2020年4月上旬、緊急事態宣言がまもなく発令されることを察知した石田は、全国の各LOMの理事長とオンライン会議を開始する。多いときで1日5回にも及んだ会議では、各回1時間以上かけて、緊急事態宣言の発令に備えて、さまざまな社会変動を想定しながらアドバイスを送った。

それだけではない。国内会議と並行して、各国の青年会議所の会頭ともオンラインでミーティングをしていたという。

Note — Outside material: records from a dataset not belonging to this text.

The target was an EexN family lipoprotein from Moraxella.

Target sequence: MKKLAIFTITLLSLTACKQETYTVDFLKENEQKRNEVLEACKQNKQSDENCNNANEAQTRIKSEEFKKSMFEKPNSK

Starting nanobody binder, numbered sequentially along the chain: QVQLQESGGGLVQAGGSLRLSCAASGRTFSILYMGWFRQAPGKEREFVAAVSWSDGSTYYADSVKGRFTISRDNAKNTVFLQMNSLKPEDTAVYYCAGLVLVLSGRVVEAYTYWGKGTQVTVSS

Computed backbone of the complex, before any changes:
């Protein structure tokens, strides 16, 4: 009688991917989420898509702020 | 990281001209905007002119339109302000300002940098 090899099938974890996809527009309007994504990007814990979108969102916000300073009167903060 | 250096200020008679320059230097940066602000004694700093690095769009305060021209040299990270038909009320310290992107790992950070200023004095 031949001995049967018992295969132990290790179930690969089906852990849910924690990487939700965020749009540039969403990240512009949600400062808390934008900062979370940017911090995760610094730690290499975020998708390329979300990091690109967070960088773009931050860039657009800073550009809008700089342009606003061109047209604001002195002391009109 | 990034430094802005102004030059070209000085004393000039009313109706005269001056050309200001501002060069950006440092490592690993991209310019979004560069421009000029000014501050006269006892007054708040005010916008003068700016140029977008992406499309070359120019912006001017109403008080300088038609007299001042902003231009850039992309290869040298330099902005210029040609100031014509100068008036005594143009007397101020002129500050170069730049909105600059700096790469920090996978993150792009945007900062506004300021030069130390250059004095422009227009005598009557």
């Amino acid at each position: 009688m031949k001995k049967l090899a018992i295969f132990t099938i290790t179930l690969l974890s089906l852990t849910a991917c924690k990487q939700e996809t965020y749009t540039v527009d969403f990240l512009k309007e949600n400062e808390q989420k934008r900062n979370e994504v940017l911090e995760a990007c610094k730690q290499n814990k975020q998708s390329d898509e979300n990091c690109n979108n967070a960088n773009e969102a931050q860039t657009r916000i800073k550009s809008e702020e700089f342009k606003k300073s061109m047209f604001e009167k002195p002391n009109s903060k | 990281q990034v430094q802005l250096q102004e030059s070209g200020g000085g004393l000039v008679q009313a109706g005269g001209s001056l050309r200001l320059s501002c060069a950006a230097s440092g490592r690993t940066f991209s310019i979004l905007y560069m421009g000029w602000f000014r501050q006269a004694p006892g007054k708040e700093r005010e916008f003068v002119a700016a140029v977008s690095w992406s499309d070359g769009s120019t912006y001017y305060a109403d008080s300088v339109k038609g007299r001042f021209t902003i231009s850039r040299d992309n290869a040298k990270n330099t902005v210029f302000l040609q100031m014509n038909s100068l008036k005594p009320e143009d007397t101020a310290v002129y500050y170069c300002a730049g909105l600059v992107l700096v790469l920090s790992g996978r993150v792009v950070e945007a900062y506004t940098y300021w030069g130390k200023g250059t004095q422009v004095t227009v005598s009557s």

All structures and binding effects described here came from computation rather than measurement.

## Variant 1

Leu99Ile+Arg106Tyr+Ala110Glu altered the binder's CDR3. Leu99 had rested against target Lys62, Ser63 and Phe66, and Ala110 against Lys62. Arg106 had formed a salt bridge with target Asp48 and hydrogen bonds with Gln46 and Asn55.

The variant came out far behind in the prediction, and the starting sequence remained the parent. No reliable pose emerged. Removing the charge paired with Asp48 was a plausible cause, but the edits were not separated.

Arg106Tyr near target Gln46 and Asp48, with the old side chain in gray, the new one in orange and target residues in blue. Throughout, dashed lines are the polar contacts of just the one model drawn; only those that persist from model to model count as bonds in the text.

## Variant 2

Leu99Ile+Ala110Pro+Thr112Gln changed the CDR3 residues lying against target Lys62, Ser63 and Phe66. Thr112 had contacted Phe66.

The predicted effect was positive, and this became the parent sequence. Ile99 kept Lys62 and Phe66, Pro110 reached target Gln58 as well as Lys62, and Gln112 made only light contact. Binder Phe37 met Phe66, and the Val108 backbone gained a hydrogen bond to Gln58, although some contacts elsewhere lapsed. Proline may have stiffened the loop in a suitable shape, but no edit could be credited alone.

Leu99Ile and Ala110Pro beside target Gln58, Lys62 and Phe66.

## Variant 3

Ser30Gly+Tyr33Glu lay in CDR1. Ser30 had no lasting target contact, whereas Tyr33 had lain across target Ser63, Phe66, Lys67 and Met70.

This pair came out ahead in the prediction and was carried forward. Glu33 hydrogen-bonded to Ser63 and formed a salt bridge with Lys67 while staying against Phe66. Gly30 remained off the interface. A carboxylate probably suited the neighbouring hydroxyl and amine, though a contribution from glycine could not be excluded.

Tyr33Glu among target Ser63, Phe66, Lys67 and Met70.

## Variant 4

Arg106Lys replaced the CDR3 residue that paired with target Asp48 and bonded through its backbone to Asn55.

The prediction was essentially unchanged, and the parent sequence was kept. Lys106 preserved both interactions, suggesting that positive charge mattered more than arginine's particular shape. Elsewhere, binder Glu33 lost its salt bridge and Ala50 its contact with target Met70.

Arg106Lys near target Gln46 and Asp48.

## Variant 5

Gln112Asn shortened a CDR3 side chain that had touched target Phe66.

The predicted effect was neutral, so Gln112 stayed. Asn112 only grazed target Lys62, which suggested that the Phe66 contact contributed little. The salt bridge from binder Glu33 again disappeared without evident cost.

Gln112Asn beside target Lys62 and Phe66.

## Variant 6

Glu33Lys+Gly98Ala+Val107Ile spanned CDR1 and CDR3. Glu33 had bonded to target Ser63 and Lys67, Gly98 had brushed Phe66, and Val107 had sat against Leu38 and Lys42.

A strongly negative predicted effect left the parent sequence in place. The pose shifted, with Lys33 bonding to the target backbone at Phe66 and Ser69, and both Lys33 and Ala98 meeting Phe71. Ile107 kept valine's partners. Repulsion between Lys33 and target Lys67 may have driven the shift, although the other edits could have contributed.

「正解のわからないパンデミックへの対応において、国際連携の必要性を感じ企画したものです。韓国、香港、台湾、イギリス……、各国がどのようなコロナ対策を推進し、各国青年会議所がどのような活動を行っているのか、対話を重ねました」

実際に緊急事態宣言が発令されると、石田の予測通り、中小企業の経営の行き詰まりが鮮明になっていった。オンライン会議を続けていくなかで、日本社会の最上位の課題として行き着いた石田の答えは、レジリエンスの低さだった。緊急事態宣言下で、再度、JCCSを活用した。前回と同様のアンケートをとると、回答数は前回をはるかに超える5000に達した。メンバーの疲弊は想像以上だった。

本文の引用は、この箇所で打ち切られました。